How to complete this task:
For this exercise, write out every entry exactly and leave the pictures out.
====
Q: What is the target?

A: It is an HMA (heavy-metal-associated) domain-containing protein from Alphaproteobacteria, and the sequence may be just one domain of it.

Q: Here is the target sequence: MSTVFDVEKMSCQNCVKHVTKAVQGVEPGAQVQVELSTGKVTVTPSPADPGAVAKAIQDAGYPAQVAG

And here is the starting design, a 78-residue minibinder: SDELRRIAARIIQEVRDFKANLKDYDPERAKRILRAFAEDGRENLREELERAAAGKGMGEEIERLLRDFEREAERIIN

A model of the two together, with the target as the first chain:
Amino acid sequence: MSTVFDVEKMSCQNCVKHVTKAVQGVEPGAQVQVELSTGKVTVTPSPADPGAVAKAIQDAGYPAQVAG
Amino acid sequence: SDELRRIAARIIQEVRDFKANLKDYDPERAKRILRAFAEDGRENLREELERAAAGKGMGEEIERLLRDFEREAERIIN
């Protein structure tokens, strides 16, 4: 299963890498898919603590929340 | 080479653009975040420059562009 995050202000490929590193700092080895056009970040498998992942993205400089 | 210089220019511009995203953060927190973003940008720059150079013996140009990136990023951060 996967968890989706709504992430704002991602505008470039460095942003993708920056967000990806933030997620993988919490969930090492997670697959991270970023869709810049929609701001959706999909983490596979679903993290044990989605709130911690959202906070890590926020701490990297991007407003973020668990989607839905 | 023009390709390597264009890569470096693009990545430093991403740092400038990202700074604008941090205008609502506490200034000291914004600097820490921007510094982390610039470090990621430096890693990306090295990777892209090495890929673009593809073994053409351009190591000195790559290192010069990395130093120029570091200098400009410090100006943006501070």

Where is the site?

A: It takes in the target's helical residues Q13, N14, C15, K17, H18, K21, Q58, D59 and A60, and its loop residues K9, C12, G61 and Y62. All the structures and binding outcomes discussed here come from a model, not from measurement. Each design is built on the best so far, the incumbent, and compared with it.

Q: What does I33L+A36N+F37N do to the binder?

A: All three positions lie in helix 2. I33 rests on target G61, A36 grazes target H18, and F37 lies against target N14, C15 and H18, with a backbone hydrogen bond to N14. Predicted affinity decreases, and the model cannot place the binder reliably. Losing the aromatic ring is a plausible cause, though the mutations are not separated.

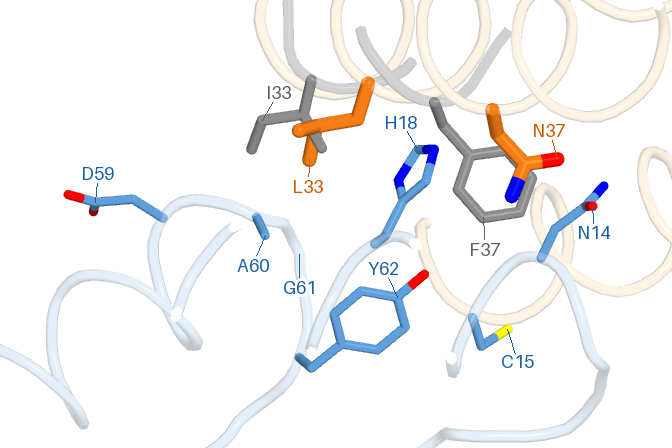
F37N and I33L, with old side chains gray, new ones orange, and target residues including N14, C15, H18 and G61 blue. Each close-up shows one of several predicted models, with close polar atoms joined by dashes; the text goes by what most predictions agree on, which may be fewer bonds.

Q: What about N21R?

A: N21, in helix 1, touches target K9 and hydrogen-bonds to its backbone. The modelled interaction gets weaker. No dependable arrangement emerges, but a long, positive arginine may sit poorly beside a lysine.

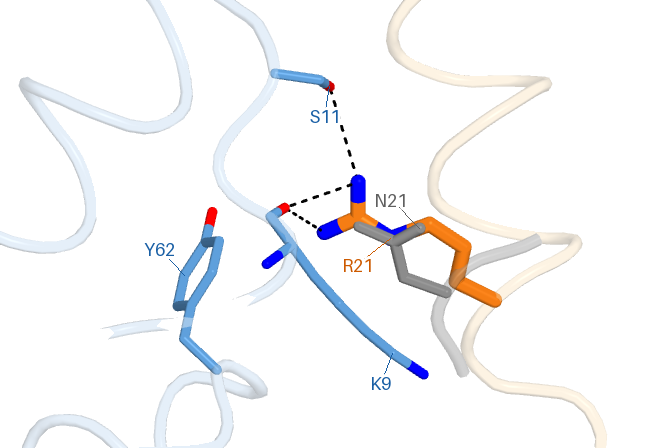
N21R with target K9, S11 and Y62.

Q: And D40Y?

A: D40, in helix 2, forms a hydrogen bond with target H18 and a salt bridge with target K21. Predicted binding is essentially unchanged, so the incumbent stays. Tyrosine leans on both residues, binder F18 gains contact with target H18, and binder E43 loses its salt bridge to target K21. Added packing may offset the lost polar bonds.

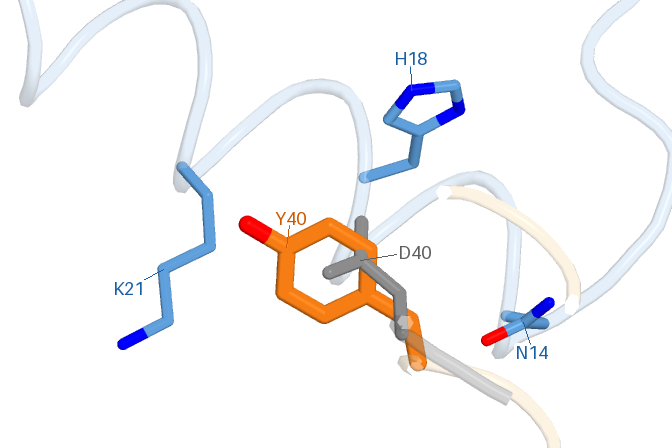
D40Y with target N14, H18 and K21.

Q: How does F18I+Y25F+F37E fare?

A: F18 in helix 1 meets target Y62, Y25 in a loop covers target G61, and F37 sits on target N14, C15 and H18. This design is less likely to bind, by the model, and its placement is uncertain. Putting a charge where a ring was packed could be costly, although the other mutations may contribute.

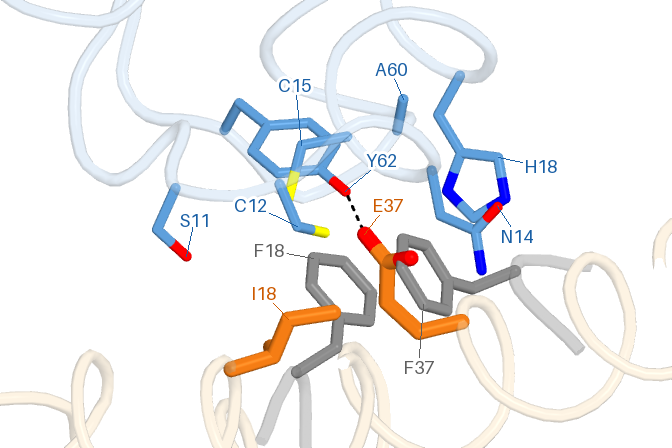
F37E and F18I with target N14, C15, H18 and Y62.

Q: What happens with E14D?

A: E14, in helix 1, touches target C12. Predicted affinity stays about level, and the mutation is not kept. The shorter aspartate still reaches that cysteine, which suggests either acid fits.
====
Solved problem:
Q: What is the target?

A: It is an HMA (heavy-metal-associated) domain-containing protein from Alphaproteobacteria, and the sequence may be just one domain of it.

Q: Here is the target sequence: MSTVFDVEKMSCQNCVKHVTKAVQGVEPGAQVQVELSTGKVTVTPSPADPGAVAKAIQDAGYPAQVAG

And here is the starting design, a 78-residue minibinder: SDELRRIAARIIQEVRDFKANLKDYDPERAKRILRAFAEDGRENLREELERAAAGKGMGEEIERLLRDFEREAERIIN

A model of the two together, with the target as the first chain:
Amino acid sequence: MSTVFDVEKMSCQNCVKHVTKAVQGVEPGAQVQVELSTGKVTVTPSPADPGAVAKAIQDAGYPAQVAG
Amino acid sequence: SDELRRIAARIIQEVRDFKANLKDYDPERAKRILRAFAEDGRENLREELERAAAGKGMGEEIERLLRDFEREAERIIN
């Protein structure tokens, strides 16, 4: 299963890498898919603590929340 | 080479653009975040420059562009 995050202000490929590193700092080895056009970040498998992942993205400089 | 210089220019511009995203953060927190973003940008720059150079013996140009990136990023951060 996967968890989706709504992430704002991602505008470039460095942003993708920056967000990806933030997620993988919490969930090492997670697959991270970023869709810049929609701001959706999909983490596979679903993290044990989605709130911690959202906070890590926020701490990297991007407003973020668990989607839905 | 023009390709390597264009890569470096693009990545430093991403740092400038990202700074604008941090205008609502506490200034000291914004600097820490921007510094982390610039470090990621430096890693990306090295990777892209090495890929673009593809073994053409351009190591000195790559290192010069990395130093120029570091200098400009410090100006943006501070």

Where is the site?

A: It takes in the target's helical residues Q13, N14, C15, K17, H18, K21, Q58, D59 and A60, and its loop residues K9, C12, G61 and Y62. All the structures and binding outcomes discussed here come from a model, not from measurement. Each design is built on the best so far, the incumbent, and compared with it.

Q: What does I33L+A36N+F37N do to the binder?

A: All three positions lie in helix 2. I33 rests on target G61, A36 grazes target H18, and F37 lies against target N14, C15 and H18, with a backbone hydrogen bond to N14. Predicted affinity decreases, and the model cannot place the binder reliably. Losing the aromatic ring is a plausible cause, though the mutations are not separated.

F37N and I33L, with old side chains gray, new ones orange, and target residues including N14, C15, H18 and G61 blue. Each close-up shows one of several predicted models, with close polar atoms joined by dashes; the text goes by what most predictions agree on, which may be fewer bonds.

Q: What about N21R?

A: N21, in helix 1, touches target K9 and hydrogen-bonds to its backbone. The modelled interaction gets weaker. No dependable arrangement emerges, but a long, positive arginine may sit poorly beside a lysine.

N21R with target K9, S11 and Y62.

Q: And D40Y?

A: D40, in helix 2, forms a hydrogen bond with target H18 and a salt bridge with target K21. Predicted binding is essentially unchanged, so the incumbent stays. Tyrosine leans on both residues, binder F18 gains contact with target H18, and binder E43 loses its salt bridge to target K21. Added packing may offset the lost polar bonds.

D40Y with target N14, H18 and K21.

Q: How does F18I+Y25F+F37E fare?

A: F18 in helix 1 meets target Y62, Y25 in a loop covers target G61, and F37 sits on target N14, C15 and H18. This design is less likely to bind, by the model, and its placement is uncertain. Putting a charge where a ring was packed could be costly, although the other mutations may contribute.

F37E and F18I with target N14, C15, H18 and Y62.

Q: What happens with E14D?

A: E14, in helix 1, touches target C12. Predicted affinity stays about level, and the mutation is not kept. The shorter aspartate still reaches that cysteine, which suggests either acid fits.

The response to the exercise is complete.